A man with no prior medical history presented with acute-onset polyarthritis, fevers and fatigue that began one month previously. He had been seen in the emergency department several times and had multiple visits to his primary care doctor, who also noted elevated inflammatory markers.
In addition to the arthritis, he had developed a transient, diffuse rash and gross hematuria one week earlier. A review of systems also revealed sore throat, cough, pleuritic chest pain, muscle weakness, and an inability to walk. His symptoms were not relieved by ibuprofen.
On physical exam, the patient appeared ill, in mild distress and was sitting in a wheelchair. The patient had active synovitis, with notable red, hot, swollen joints in his fingers, knees, ankles and wrists.

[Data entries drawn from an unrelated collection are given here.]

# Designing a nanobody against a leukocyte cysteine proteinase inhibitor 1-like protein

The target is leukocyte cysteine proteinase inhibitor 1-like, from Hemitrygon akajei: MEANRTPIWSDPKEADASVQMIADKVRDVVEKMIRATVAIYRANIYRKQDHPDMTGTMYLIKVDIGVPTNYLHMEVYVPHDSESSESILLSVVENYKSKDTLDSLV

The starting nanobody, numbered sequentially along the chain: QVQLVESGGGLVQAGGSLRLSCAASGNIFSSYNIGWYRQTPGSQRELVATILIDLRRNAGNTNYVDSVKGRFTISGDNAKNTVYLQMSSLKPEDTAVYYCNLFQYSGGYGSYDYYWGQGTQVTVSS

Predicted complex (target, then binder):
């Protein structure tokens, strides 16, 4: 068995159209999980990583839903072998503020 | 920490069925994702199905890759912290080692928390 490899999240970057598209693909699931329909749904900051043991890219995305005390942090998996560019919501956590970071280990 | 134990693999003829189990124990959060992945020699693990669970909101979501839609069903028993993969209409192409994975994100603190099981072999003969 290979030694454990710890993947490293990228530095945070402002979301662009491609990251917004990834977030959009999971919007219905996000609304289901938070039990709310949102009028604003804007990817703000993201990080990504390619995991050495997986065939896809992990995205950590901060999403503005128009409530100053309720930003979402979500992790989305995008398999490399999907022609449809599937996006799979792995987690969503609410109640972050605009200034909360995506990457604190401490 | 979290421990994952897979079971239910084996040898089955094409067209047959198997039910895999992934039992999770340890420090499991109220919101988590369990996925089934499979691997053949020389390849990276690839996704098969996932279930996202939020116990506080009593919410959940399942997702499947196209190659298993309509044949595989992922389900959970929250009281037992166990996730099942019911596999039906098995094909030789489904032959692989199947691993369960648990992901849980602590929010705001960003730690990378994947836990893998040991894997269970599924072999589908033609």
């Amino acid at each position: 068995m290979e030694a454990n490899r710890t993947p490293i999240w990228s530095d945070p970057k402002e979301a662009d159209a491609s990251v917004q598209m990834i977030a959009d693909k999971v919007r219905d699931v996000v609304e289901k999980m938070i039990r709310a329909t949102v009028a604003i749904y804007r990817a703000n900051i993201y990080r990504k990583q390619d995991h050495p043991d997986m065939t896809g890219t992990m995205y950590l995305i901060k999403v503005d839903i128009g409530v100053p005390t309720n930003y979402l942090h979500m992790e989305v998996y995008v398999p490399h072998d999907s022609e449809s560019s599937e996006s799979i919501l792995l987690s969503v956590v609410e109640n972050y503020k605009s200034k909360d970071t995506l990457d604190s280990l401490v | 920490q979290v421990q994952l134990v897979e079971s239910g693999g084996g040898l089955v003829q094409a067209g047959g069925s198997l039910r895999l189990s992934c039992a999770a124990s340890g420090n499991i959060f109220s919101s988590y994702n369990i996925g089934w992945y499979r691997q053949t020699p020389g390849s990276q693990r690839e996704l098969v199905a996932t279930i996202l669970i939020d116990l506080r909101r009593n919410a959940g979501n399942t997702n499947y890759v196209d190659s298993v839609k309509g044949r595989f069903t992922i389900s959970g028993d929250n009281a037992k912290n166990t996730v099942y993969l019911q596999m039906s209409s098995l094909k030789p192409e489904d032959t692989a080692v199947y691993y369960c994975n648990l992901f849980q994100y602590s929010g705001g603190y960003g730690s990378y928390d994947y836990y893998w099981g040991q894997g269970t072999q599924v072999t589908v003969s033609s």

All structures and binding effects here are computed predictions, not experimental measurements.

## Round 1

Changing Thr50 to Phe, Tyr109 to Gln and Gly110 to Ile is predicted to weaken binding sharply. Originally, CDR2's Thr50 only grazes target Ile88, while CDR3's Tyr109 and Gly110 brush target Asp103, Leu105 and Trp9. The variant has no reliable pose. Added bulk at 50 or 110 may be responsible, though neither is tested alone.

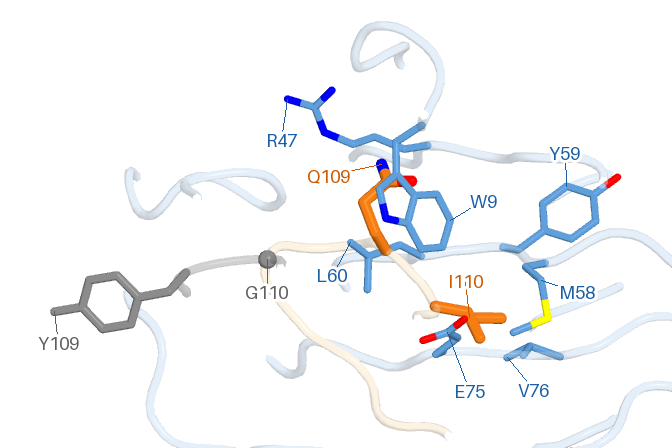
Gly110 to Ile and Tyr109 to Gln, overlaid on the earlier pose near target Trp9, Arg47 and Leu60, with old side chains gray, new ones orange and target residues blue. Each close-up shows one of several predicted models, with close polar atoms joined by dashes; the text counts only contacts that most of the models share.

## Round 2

He had difficulty making a fist with both hands. The patient was prescribed 60 mg of prednisone daily and instructed to follow up in one week to review the results of his laboratory tests.
Laboratory results: elevated AST 170 U/L (normal range: 17–59 U/L), ALT 135 U/L (normal range: 0–57 U/L), albumin 3.2 g/dL (normal range: 3.5–5.0 g/dL) white blood cell count 23.2K/mcL (normal range: 4.5–11K/mcL) with 96% polymorphonuclear neutrophils (PMN), erythrocyte sedimentation rate (ESR) 37 mm/hr (normal range: 0–15 mm/hr), C-reactive protein (CRP) 328.2 mg/L (normal range <10 mg/L). Most notably, ferritin was significantly elevated at 20,853.3 ng/mL (normal range: 3.8–10.6 ng/mL).

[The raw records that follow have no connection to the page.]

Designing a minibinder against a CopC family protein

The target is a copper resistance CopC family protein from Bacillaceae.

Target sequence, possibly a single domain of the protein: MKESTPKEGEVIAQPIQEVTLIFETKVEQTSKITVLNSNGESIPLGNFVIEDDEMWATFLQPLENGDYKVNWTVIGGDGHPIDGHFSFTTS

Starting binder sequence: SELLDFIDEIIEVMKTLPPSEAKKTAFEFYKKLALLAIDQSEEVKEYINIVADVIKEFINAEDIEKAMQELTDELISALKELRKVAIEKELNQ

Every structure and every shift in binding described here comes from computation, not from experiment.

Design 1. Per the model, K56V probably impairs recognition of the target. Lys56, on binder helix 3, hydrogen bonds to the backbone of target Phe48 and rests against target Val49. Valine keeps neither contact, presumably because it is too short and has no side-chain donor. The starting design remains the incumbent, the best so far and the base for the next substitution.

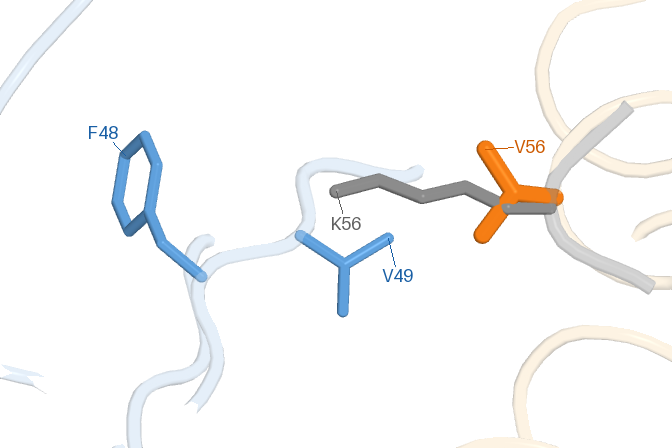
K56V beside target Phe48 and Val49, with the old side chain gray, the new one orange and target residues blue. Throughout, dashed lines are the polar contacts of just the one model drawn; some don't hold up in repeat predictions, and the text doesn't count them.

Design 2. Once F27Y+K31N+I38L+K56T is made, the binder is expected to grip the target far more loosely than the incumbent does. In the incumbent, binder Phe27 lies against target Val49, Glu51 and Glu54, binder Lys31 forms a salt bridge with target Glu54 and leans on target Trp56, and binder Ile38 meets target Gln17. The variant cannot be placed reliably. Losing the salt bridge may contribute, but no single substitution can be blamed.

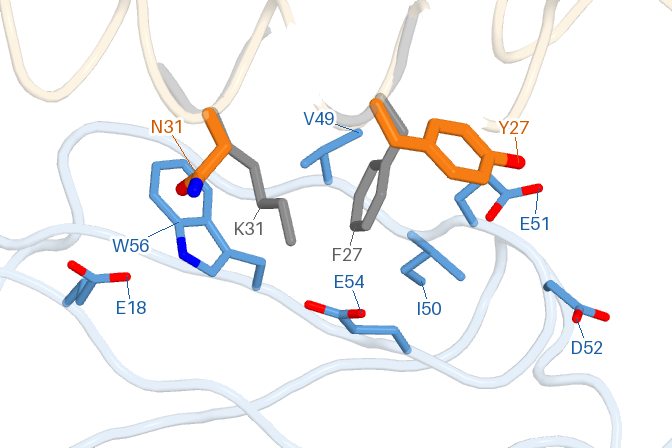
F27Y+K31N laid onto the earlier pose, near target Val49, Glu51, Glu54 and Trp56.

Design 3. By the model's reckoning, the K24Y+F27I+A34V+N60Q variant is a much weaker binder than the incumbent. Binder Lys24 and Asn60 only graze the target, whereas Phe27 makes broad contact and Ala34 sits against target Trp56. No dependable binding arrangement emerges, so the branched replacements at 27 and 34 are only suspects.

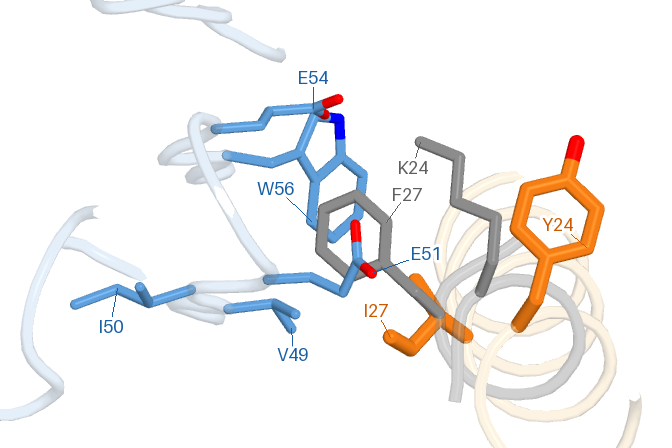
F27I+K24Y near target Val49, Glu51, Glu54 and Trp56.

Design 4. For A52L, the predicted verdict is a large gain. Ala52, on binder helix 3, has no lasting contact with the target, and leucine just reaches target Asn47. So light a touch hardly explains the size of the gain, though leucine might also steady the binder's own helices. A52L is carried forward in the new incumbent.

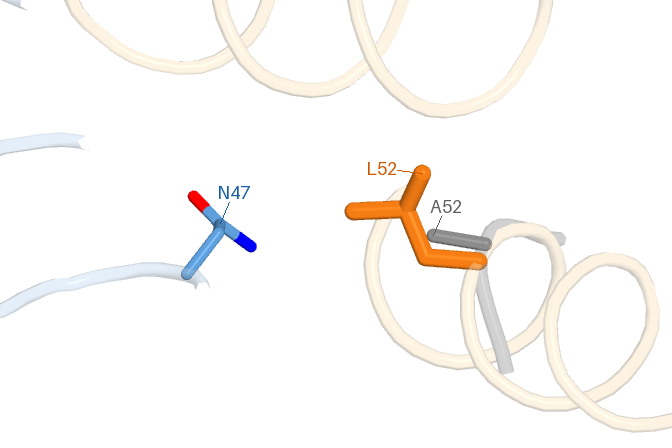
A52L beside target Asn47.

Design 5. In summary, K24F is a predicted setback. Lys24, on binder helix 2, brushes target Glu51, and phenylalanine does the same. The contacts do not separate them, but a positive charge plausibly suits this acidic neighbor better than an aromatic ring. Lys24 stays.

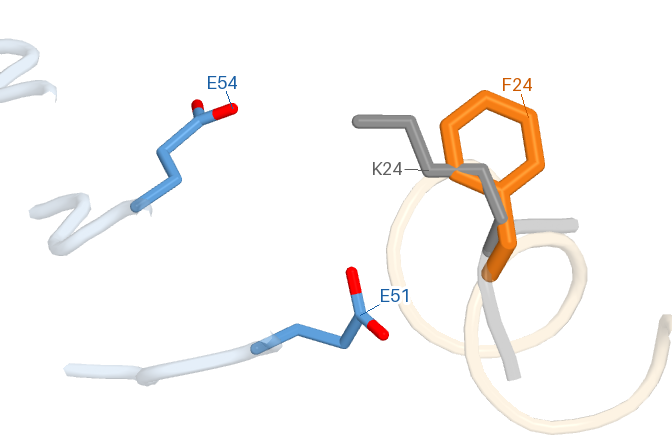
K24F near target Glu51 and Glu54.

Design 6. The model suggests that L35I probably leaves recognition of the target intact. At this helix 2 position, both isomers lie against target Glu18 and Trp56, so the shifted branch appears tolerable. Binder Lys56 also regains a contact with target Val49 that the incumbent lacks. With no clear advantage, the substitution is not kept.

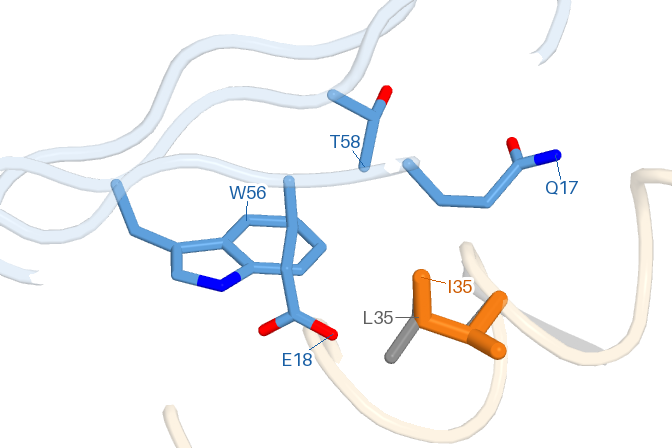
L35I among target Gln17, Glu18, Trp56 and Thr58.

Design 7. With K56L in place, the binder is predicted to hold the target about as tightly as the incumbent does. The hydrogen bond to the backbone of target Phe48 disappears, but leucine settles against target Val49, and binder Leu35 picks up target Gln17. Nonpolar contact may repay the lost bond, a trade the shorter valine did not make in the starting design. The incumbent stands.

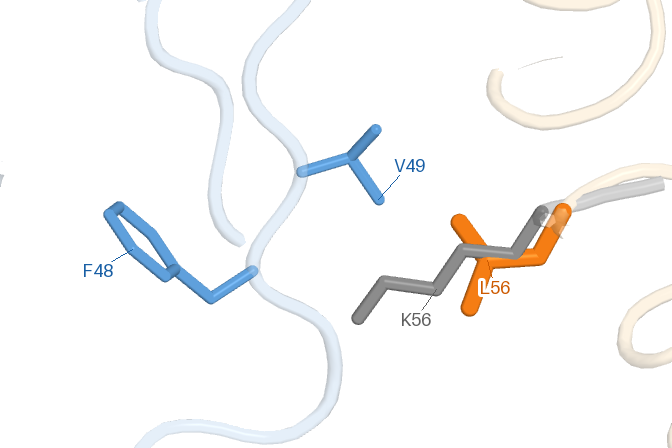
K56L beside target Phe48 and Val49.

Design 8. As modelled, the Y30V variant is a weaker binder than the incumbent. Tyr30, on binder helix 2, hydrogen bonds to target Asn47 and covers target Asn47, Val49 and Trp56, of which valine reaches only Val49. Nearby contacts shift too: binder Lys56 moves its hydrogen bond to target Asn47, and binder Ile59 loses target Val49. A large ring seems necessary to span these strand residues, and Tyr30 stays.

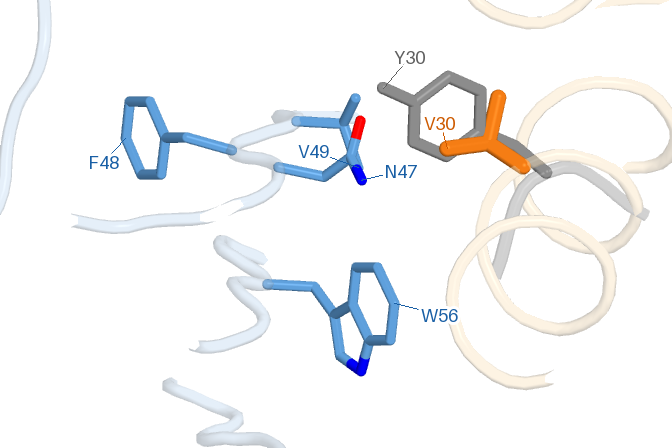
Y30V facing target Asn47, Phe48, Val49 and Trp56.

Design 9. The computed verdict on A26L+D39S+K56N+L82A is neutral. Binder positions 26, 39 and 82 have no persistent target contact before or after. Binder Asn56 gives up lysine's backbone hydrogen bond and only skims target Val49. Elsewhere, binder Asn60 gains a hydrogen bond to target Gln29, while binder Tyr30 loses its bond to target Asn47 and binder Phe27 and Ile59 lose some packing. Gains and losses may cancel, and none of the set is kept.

Due to these markedly abnormal lab results and lack of improvement with high-dose glucocorticoids, the patient was directly admitted to the hospital for further evaluation. Specialists in infectious disease, rheumatology, oncology and orthopedic surgery followed this patient during his hospitalization.
Extensive infectious disease testing was performed, ruling out SARS-CoV-2, hepatitis B, hepatitis C, HIV, cytomegalovirus, Epstein-Barr virus, parvovirus B-19, influenza, malaria, histoplasmosis and tuberculosis. Blood and urine cultures were negative. Uric acid levels, rheumatoid factor and antistreptolysin O antibodies were within normal limits. Chest X-ray, computed tomography (CT) of the chest, abdomen and pelvis, and magnetic resonance imaging (MRI) of the cervical, thoracic and lumbar spine revealed no acute pathology, signs of infection or masses. Transthoracic echocardiogram was negative for valvular vegetation.
On hospital day 3, synovial fluid analysis of the left knee revealed some calcium pyrophosphate crystals.